Everything But The House

Designing and Building a Sales Tool to Maximize Item Value Based on Historical Sales Data

Everything But The House (EBTH) was my first full-time job as a digital product designer. They had a large, internal design and development group who had built much of the software themselves. Initially a local startup, EBTH had been up and running for a few years and funded by another round of investment. They had a downtown Cincinnati, OH office, where I worked, and a processing warehouse in Mason, OH. They also has a number of warehouses in other major US cities which served as distribution centers for those metro areas.

When I was brought on, I was charged with designing and programming a new administrative tool that would be used in warehouses across the country. “Lasso,” as the CTO named it, would help “wrangle” sales to maximize sales.

Featured project image for Everything But The House, Lasso Sale Tool on a large iMac.
Project image for Everything But The House, process shot of our Lasso, MVP, feature set whiteboard.

Data Driven Decision Making

Historic sales data had shown that final sale prices were often affected by the number of similar items in the same sale. As an example, Rolex watches were a common purchase on the EBTH site. The data analysts found that if you sold three Rolex watches in a single sale, the final sale price would be about the same as if there were one or two. If you had four or five watches, there was a high probability that each Rolex sale would be less.

There were many factors, other than price, involved in making data-driven sales decisions, but the idea was to use all of these factors to maximize each sale.

Lasso MVP

A young Product Manager, Madeline Young, led our team on both design and code sprints. We initially set up our MVP feature-sets separately, then came together with design, technology and analytics in the room to make the final decisions. I was leading product design, Tim Guibord was lead developer, and Senal Kularatne led from analytics.

With everyone in the room, development and data could talk together about how to use the insights they had gained from the historical sales data. Maddie took notes on the board, while I took notes and listened. We came to the list you see in the photo above. This was our MVP feature set for Lasso.

Project image for Everything But The House, Lasso Sale Tool.
Project image for Everything But The House, Item Detail module for Lasso.

Qualitative & Quantitative Research

Over the next few months, I was given the opportunity to visit the Mason, OH warehouse, interview workers within different parts of the cataloguing process, watch them work with the existing interface. This gave me insights on how the warehouse workers were using the interface, what concerns they had with their process changing, and what other issues we could solve for while designing Lasso.

The insights gleaned lead to a single-page design with an expandable, accordion data panel, for getting into the historical sales data, and two, side-by-side panels with an adjustable middle-line. Items on the left were finalized items in the current warehouse catalogue waiting to be added to a sale on the website. On the right were the items in the current sale the user was creating.

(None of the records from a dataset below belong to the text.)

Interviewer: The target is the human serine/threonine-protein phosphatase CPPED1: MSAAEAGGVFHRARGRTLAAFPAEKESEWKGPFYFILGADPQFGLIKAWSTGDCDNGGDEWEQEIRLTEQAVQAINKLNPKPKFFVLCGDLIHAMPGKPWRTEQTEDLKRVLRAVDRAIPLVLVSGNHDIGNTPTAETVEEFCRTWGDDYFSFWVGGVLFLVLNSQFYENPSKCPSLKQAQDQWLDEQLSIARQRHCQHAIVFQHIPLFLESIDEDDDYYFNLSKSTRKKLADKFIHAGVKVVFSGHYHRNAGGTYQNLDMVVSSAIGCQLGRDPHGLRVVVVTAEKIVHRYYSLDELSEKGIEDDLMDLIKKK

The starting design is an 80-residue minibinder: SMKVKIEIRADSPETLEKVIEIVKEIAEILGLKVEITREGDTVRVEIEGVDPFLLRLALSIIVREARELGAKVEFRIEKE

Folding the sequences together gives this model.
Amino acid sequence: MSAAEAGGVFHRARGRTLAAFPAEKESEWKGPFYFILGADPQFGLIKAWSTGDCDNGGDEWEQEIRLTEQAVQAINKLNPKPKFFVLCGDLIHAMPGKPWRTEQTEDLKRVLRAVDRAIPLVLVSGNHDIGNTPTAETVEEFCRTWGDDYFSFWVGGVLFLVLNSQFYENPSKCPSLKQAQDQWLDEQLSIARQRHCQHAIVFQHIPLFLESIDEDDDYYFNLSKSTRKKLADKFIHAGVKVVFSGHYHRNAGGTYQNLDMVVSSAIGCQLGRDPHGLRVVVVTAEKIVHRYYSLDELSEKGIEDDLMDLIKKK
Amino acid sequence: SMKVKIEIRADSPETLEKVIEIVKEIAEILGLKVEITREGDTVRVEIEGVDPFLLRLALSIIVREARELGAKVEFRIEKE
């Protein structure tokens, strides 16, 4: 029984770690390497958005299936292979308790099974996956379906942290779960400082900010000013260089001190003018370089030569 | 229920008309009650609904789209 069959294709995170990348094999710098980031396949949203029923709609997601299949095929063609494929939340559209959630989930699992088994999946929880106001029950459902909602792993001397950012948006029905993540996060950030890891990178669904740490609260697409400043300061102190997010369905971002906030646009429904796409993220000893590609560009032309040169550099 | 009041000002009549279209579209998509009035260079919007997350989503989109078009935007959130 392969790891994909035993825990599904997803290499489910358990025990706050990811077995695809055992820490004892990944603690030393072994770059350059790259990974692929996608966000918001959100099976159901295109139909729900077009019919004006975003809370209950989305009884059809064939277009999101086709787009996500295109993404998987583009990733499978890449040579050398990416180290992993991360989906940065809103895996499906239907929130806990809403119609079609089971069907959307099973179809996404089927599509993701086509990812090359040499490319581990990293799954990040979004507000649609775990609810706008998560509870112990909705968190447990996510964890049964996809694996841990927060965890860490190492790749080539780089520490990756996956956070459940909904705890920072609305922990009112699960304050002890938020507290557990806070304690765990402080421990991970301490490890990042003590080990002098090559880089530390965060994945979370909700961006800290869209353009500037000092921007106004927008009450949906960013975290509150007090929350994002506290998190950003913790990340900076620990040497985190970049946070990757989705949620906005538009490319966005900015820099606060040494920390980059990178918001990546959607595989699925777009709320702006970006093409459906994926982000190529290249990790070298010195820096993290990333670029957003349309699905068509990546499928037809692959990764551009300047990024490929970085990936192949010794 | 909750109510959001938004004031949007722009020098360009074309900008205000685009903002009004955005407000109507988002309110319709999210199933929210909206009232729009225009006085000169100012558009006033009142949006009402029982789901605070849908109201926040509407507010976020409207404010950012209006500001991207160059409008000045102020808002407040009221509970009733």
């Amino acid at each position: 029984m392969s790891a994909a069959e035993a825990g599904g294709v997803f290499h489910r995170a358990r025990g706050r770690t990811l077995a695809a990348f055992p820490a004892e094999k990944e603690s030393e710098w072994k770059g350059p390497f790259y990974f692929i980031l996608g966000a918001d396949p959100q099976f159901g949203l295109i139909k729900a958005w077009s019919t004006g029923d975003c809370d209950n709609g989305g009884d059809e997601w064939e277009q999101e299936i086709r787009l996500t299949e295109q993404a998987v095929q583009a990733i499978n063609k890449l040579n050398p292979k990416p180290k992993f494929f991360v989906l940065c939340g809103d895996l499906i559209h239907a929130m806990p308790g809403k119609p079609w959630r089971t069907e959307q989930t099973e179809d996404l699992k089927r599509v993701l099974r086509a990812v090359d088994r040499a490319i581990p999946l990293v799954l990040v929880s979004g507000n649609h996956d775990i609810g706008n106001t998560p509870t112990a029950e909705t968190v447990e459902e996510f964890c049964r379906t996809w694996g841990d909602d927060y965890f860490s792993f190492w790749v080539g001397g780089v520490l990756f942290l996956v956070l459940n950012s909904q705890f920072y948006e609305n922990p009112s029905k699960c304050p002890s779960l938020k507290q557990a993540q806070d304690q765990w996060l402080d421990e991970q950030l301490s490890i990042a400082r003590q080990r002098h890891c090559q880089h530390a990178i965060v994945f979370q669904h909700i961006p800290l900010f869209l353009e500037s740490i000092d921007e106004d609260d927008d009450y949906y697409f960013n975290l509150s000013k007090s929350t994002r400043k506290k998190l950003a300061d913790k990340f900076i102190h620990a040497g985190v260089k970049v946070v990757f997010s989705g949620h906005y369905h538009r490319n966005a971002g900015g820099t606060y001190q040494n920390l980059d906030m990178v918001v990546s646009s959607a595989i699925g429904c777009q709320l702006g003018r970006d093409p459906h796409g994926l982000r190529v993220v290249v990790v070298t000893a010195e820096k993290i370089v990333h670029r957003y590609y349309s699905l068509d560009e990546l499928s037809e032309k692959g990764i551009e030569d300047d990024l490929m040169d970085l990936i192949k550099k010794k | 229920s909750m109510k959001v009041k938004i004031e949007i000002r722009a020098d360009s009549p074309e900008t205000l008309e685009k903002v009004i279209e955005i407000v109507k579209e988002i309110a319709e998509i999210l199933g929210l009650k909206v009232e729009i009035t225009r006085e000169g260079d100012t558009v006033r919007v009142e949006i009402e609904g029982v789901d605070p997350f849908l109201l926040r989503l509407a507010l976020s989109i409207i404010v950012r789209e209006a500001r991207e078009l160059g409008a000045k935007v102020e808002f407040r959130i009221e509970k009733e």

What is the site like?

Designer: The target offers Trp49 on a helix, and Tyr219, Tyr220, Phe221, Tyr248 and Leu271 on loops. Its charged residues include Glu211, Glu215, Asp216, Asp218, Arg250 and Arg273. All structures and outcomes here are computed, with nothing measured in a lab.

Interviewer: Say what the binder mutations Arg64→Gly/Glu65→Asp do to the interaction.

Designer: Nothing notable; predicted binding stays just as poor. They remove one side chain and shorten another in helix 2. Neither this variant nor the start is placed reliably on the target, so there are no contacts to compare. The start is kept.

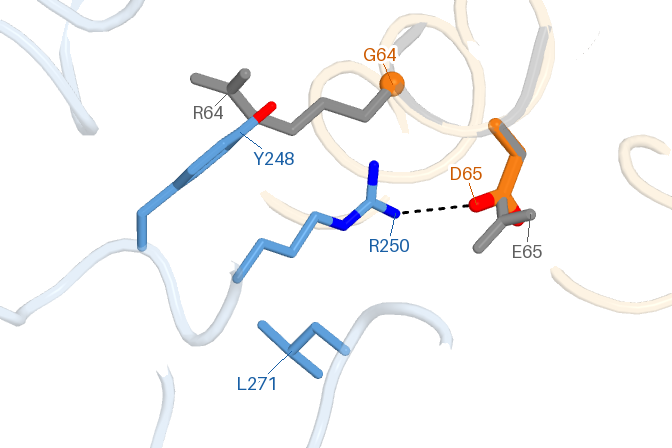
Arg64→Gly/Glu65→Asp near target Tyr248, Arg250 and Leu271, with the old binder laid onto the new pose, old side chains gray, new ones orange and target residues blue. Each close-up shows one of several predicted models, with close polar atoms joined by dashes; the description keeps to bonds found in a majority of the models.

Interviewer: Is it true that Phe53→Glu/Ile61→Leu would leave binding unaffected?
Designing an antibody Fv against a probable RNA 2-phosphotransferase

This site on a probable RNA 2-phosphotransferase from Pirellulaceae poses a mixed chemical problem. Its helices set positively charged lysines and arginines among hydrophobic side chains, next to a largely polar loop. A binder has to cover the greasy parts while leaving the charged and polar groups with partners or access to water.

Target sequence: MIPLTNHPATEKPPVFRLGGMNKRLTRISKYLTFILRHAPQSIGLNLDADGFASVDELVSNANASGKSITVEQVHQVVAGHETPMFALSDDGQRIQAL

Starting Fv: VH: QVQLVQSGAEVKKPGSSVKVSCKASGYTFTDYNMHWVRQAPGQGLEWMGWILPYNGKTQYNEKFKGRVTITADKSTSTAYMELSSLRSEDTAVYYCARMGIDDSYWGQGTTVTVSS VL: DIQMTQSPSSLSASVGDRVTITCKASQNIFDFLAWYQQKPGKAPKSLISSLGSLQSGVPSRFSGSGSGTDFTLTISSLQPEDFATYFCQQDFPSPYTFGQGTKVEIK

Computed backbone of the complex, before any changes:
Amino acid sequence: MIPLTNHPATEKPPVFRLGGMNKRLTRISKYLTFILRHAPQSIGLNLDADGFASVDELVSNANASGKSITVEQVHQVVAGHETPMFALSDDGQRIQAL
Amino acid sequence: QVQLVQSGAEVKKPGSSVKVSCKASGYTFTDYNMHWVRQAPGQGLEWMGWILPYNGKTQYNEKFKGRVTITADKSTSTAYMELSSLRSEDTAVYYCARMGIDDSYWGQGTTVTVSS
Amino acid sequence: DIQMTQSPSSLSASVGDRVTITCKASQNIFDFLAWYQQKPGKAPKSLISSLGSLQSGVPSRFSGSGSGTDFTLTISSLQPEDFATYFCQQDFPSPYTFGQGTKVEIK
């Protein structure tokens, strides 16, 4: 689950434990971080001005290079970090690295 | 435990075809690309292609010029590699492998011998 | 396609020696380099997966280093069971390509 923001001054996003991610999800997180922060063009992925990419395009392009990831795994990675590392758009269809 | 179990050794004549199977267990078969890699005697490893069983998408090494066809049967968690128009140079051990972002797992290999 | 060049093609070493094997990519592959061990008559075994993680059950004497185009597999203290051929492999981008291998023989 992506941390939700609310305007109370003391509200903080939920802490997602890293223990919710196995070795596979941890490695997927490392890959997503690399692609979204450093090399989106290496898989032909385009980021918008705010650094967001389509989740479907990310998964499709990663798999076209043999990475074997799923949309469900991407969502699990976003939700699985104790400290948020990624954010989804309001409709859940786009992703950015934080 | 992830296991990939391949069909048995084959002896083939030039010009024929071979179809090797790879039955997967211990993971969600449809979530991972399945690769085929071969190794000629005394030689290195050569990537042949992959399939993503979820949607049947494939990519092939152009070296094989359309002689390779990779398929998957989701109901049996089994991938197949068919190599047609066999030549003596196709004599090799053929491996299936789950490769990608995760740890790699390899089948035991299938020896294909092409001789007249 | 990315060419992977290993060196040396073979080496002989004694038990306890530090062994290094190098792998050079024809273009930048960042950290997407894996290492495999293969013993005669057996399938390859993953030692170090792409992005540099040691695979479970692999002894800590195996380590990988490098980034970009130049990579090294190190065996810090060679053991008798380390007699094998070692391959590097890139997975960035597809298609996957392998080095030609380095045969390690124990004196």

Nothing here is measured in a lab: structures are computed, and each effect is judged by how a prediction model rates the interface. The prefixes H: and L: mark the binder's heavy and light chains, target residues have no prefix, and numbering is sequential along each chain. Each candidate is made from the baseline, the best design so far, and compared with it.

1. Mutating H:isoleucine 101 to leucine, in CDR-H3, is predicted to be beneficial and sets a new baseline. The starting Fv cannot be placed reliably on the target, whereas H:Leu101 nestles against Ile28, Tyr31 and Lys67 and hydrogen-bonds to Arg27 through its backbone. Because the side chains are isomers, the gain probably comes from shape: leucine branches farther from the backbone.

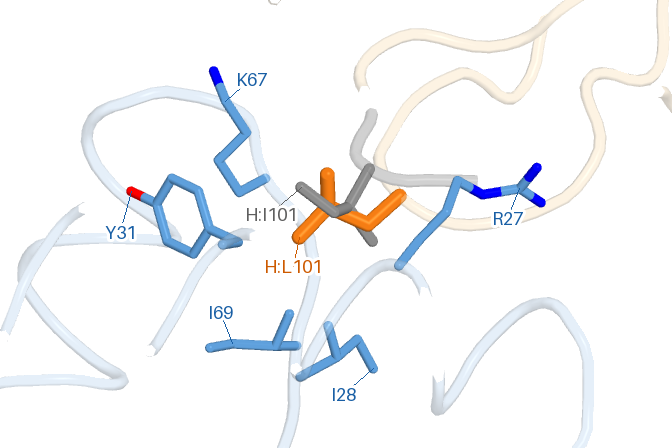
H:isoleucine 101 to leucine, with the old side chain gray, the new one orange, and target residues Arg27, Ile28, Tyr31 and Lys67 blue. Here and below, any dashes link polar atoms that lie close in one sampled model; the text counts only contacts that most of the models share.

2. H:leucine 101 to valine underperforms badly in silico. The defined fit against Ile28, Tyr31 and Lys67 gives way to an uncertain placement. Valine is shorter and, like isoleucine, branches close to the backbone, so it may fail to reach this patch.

Sale builders could already click on an item to see additional details, before Lasso. Most users liked this, “Item Detail View,” so we decided to keep it in addition to the new interface updates.

While I was able to design and program much of Lasso myself, the EBTH development team definitely stepped up to help when I was using code I didn’t build. I ran the demo for Lasso myself and received praise for managing to wrangle most of the design and programming myself. I met a number of great designers and developers during my time at EBTH. I’ve heard some version of Lasso is still around to this day.